Treatment during pregnancy is intended to both treat the pregnant women and prevent transmission to the fetuses. Treatment is imperative and should not be postponed due to the risk of miscarriage, prematurity or fetal infection7. Liposomal amphotericin B (LAmB) is the drug of choice because of its higher safety profile and effectiveness when compared to pentavalent antimonials or amphotericin B deoxycholate, which presents a higher risk of nephrotoxicity. No case of vertical transmission of VL nor any abnormality in the fetus was reported after liposomal amphotericin B treatment1,3. However, pentavalent antimonials can cross the placental barrier and, in theory, cause mental retardation. The use of LAmB offers the additional advantage of a short-term treatment and provides a rapid improvement in clinical and laboratory parameters7. The main disadvantage of this drug is its high cost, which explains the preference for antimonials in developing countries, in spite of the secondary expenses related to prolonged hospitalization, emergence of resistance, therapeutic failures and adverse effects such as abortion and preterm labor in pregnant women.
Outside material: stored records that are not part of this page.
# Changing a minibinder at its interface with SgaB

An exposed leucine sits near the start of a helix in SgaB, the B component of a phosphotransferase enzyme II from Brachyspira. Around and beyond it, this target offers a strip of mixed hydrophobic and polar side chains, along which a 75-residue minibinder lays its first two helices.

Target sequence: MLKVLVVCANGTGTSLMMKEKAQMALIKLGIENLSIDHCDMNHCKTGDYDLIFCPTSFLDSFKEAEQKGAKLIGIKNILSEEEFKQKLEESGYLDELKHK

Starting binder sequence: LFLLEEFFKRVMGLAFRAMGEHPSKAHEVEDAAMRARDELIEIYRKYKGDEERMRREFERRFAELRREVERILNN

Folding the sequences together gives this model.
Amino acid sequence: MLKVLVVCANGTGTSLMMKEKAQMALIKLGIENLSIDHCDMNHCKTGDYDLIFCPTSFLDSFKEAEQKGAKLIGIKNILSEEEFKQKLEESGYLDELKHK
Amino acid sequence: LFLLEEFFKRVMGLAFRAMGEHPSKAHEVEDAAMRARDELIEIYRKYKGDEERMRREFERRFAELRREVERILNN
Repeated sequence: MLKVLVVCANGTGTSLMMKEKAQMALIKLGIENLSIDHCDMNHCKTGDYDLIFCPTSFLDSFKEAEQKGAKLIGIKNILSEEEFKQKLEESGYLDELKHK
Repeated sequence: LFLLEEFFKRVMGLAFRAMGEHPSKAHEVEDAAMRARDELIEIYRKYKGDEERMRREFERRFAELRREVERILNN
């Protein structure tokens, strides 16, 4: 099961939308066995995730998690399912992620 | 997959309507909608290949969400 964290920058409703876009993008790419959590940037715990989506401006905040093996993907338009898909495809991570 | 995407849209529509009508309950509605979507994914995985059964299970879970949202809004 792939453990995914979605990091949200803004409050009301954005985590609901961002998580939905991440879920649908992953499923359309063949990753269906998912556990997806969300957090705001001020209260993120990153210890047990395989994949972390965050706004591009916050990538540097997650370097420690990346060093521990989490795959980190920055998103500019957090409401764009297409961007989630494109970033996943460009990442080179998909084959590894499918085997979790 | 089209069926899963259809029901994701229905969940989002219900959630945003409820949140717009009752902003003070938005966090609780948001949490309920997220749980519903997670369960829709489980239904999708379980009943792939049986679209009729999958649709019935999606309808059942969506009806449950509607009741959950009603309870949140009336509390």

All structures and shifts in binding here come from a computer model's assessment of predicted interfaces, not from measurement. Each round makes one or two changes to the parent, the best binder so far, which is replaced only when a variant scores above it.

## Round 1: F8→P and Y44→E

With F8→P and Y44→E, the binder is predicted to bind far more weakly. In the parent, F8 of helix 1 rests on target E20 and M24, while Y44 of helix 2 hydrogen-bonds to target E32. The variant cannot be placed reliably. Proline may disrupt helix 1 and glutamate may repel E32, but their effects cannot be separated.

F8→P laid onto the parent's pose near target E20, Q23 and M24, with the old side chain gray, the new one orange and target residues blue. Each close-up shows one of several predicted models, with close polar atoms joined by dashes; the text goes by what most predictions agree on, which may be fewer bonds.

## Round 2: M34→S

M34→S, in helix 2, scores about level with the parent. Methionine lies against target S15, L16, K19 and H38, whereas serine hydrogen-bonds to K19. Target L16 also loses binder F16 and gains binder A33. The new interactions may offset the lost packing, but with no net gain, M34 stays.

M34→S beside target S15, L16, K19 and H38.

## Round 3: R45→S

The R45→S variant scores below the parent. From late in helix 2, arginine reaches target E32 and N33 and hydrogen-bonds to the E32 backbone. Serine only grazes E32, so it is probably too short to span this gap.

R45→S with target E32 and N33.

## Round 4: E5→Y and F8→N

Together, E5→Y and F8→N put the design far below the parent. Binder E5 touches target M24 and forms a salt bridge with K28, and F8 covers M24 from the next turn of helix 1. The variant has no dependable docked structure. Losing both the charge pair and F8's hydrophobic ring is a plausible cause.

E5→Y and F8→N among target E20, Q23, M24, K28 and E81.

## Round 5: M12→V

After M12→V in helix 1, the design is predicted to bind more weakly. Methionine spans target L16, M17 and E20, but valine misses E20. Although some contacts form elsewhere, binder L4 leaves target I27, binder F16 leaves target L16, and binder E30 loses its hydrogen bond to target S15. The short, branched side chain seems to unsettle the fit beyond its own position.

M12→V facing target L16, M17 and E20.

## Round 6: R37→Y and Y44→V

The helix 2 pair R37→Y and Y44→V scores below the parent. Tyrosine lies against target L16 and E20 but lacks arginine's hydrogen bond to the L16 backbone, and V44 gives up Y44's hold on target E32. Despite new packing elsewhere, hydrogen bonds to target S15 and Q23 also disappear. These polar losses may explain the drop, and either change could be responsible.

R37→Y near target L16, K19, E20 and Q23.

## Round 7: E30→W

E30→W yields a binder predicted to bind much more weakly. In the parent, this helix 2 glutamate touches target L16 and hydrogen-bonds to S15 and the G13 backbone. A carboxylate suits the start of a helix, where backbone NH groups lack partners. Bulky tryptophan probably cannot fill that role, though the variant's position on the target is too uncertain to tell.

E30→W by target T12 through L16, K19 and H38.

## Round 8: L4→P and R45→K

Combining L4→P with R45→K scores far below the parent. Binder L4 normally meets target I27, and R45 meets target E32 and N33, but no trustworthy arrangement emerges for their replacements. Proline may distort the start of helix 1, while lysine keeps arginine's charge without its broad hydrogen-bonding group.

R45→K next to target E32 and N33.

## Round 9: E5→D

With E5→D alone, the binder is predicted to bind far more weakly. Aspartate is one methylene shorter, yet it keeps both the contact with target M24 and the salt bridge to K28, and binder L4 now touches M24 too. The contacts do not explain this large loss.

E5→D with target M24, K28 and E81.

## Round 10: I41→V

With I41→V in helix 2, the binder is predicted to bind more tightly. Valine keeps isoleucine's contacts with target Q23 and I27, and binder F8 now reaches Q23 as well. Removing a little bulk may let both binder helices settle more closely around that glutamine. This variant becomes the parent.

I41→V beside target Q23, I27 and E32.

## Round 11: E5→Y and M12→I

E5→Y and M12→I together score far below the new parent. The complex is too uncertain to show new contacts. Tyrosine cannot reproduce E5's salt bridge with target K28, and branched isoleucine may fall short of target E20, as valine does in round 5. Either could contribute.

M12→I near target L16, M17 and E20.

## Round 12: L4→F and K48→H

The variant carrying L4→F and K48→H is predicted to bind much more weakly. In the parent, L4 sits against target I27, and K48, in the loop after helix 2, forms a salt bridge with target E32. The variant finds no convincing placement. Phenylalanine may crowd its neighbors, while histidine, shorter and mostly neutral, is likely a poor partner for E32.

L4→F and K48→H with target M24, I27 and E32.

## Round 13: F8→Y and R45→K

In a retrospective analysis Mueller et al. reviewed 39 cases of pregnant women suffering from VL in Eastern Sudan between 2004 and 2005, 23 of whom were treated with sodium stibogluconate, 12 with LAmB and 4 with both drugs. The most striking feature was that there were 13 (57%) spontaneous abortions in the sodium stibogluconate monotherapy group and none in the other two groups. All spontaneous abortions occurred in the first two quarters1.
The criteria for cure are essentially clinical, with disappearance of the fever, gradual reduction of hepatosplenomegaly, improvement of hematological parameters and weight gain. In this situation, parasitological control is dispensable. The resurgence of eosinophils is a sign of good prognosis. Serological tests have little use because they later become normal11. Follow-up should be made for 12 months after treatment, and the patient is considered cured if he remains clinically stable in this period.
The prevention and control of leishmaniasis require a combination of intervention strategies, since the transmission occurs in a complex biological system involving the human host, the parasite, the vector, and the reservoir5. Some measures of individual protection should be stimulated, such as the use of fine mesh on mosquito nets, the use of screens on doors and windows, and the use of repellents11.
We are facing an endemic and neglected disease that, although rare in pregnancy, should be included in the differential diagnosis of all physicians who encounter women presenting signs and symptoms compatible with VL, especially prolonged fever in endemic areas. Thus, the recognition of signs and symptoms and early treatment are essential for survival and reduction of vertical transmission risk in pregnant women with VL. Currently, LAmB is the drug of choice for treatment due to its high cure rate and safety profile, but further studies and discussions are still needed in the scientific-academic scope, to better pathophysiologically elucidate VL and its effects in pregnancy.